Aside from the fact that, in my opinion, the language of the policy here involved is clear and unambiguous so that the rule of construction which .resolves ambiguities against the Insurance Company is never reached, the overwhelming weight of authority in the United States has decided the question in favor of the contention made by appellant in the instant case. As is stated in Judge Carney’s opinion, six states have construed either the identical language used in the policy here involved, or similar language, in favor of the contention of the appellant Insurance Company, whereas only three jurisdictions have held otherwise.

In addition, the issuance by appellant of policy 133399-57M dated April 1, 1957, in place and instead of policy 68-35942 issued October 29, 1927, amounts to an accord and satisfaction which would eliminate appellee’s claim. *134Especially is this true in view of the fact that the new policy 133399-57M contains a rider which expressly provides that it is made part of said policy and that, "in consideration of the discontinuance of coverage under policy No. 68-35942”, the new policy was issued. Judge Carney’s opinion disallows this defense of the Insurance Company on the ground that the rider was attached to the new policy without any consideration, because Mr. Burk, the insured, had no benefits under the new policy which he did not have under the old policy. In my opinion, the fallacy of this lies in the fact that the Insurance Company did not have to issue the new policy at all, and when it did issue it in the place and stead of the old policy and same was accepted by the insured, Mr. Burk, with this rider attached, there was ample consideration for cancellation of the old policy independent of the Insurance Company’s right to cancel the old one under the provisions of same. In any event, this question is foreclosed in Tennessee hy the provisions of Sections 24-706 and 24-707 T.C.A., which are as follows:

"24-706. Receipts and releases. — All receipts, releases, and discharges in writing, whether of a debt of record or a contract under seal, or otherwise, shall have effect according to the intention of the parties thereto.”
“24-707. Settlements of debts. ■ — ■ All settlements in writing, made in good faith, for the composition of debts, shall be taken as evidence, and held to operate, according to the intention of the parties, although no release under seal is given, and no new consideration has passed.”
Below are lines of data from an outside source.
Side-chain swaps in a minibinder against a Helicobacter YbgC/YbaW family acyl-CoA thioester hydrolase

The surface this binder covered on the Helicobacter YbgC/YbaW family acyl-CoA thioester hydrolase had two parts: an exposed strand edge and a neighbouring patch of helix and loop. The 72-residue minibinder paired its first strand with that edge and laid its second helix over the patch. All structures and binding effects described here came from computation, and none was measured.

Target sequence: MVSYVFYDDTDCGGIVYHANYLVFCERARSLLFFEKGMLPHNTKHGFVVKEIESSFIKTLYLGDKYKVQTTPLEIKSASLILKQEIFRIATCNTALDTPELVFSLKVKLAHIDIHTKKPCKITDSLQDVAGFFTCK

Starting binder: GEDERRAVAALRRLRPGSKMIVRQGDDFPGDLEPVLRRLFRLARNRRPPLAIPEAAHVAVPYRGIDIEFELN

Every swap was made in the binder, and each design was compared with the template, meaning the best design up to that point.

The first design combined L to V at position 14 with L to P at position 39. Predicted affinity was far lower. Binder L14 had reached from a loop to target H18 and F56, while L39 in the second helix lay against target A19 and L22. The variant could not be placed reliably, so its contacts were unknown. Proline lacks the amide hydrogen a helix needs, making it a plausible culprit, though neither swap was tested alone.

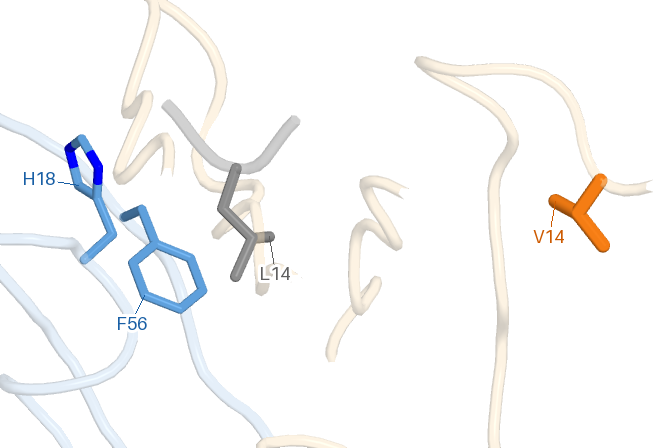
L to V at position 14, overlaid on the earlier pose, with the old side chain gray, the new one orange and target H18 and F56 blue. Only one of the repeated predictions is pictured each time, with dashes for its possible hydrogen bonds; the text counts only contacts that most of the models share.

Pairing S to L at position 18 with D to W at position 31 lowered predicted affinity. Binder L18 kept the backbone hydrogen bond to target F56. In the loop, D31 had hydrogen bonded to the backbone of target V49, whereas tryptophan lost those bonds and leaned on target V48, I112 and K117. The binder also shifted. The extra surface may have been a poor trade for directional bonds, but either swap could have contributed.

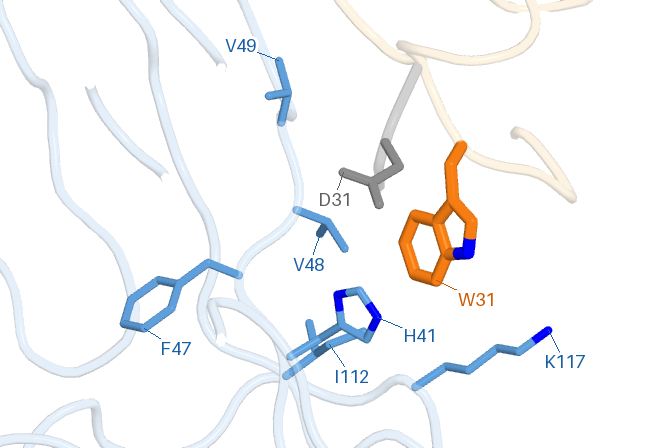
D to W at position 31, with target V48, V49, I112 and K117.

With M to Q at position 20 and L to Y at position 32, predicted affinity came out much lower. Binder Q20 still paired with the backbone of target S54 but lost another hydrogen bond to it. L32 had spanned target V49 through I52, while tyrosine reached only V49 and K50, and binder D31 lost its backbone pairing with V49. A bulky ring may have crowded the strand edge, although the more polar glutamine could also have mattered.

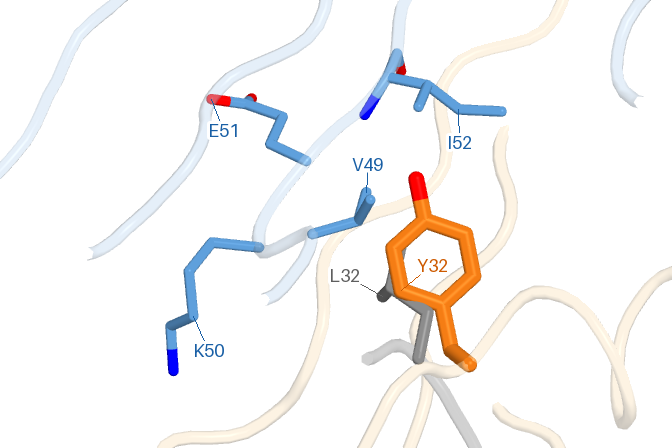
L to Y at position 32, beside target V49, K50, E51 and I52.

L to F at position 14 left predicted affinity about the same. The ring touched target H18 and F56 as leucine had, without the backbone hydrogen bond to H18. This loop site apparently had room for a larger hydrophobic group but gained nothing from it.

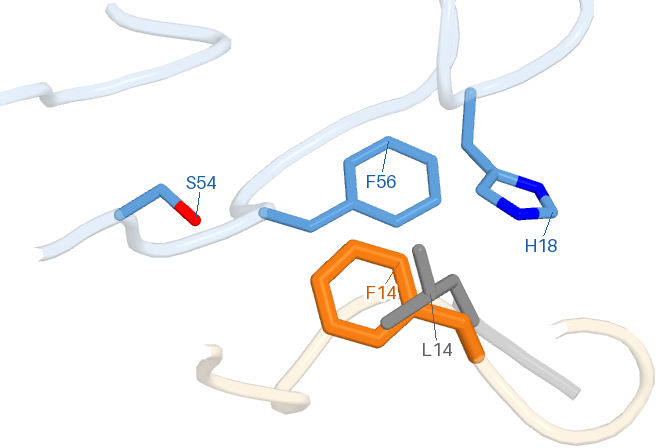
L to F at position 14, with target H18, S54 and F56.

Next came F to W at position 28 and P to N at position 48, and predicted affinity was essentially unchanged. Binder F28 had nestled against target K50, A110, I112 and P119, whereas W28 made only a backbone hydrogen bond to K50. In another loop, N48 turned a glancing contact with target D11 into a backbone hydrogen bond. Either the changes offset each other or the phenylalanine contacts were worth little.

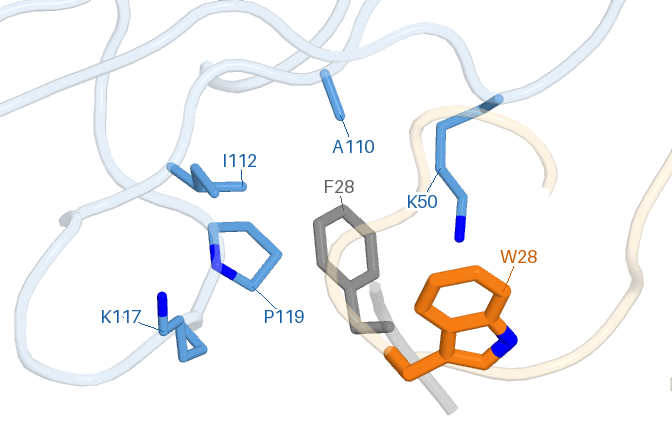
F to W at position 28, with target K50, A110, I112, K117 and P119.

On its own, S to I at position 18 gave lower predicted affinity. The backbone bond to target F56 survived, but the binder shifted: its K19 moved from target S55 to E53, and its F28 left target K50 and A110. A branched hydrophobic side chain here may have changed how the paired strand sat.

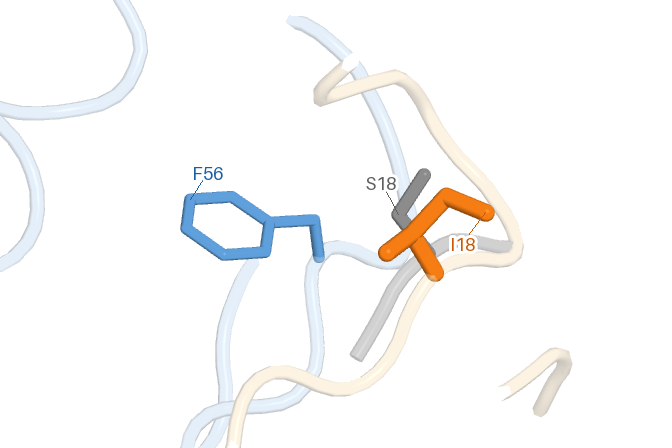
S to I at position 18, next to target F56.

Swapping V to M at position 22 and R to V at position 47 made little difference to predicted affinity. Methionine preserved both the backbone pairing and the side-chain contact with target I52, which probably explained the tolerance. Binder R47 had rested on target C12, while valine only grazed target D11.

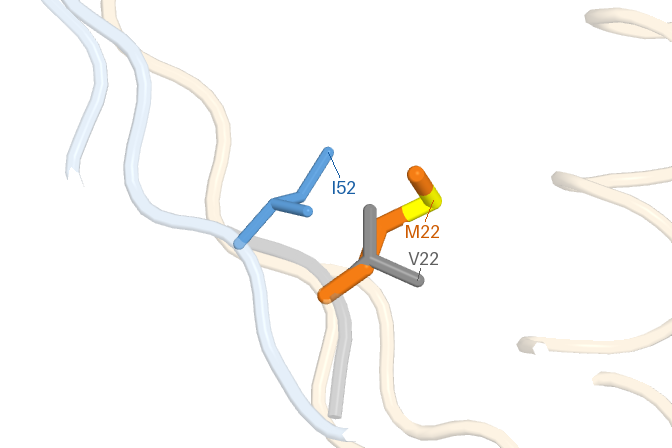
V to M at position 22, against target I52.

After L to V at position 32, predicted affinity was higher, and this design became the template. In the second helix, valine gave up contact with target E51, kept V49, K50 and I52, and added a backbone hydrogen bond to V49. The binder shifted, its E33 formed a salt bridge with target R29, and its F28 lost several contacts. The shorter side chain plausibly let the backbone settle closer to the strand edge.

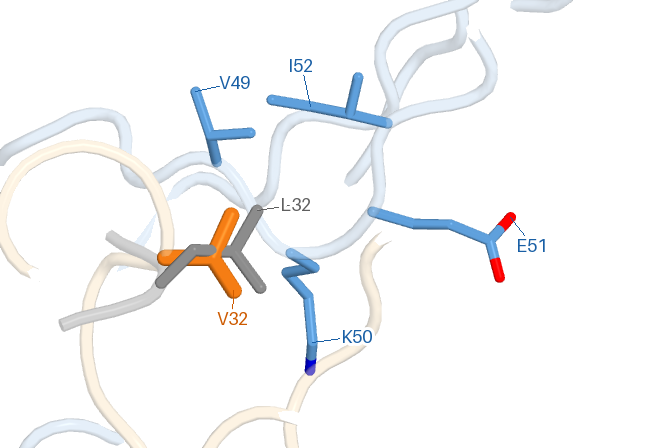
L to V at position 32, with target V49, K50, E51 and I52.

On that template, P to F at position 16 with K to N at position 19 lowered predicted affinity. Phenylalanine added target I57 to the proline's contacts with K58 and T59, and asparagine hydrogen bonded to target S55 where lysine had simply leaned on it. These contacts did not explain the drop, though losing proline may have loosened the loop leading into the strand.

For the reasons stated, it is my opinion that appellant’s Assignments or Error I and II should both be sustained and complainant’s suit dismissed.

*135I also dissent from that part of Judge Carney’s opinion which, sustains Assignment of Error III to the extent, only, that it reverses the Chancellor’s ruling cancelling-policy No. 133399-57M, but permits complainant to recover under the provisions of policy No. 68-35942 without payment of any premiums thereon subsequent to April 1,1957. Complainant’s annual tender of the premiums for this old policy did not amount to payment of same. If he is entitled to recover under the provisions of the old policy, which, in my opinion he is not, he should, at least, have been required to pay the premiums on same since April 1, 1957. All that his tenders could avail him would be to relieve him from liability for interest on such premiums. Gracy v. Potts, 63 Tenn. 395, 396-397; Lincoln Savings Bank v. Ewing, 80 Tenn. 598, 607; Province v. Mitchell, 44 Tenn.App. 115, 126, 312 S.W.(2d) 861, 866. It seems clear to me that if any claim had been made under the new policy, on any risk therein insured against, appellant would have been liable, the premiums on that policy having been paid; and, if in addition thereto complainant is entitled to recover under the provisions of the old policy, he should at least be required to pay the premiums in arrears on same.

The net result is, that, in my opinion, the decree of the lower court should be reversed in its entirety and ap-pellee’s suit dismissed; but, in any event, even if the majority view prevails and he be permitted to recover under the terms of his old policy, he should nevertheless, in that case, be required to pay all premiums which have accrued since April 1, 1957.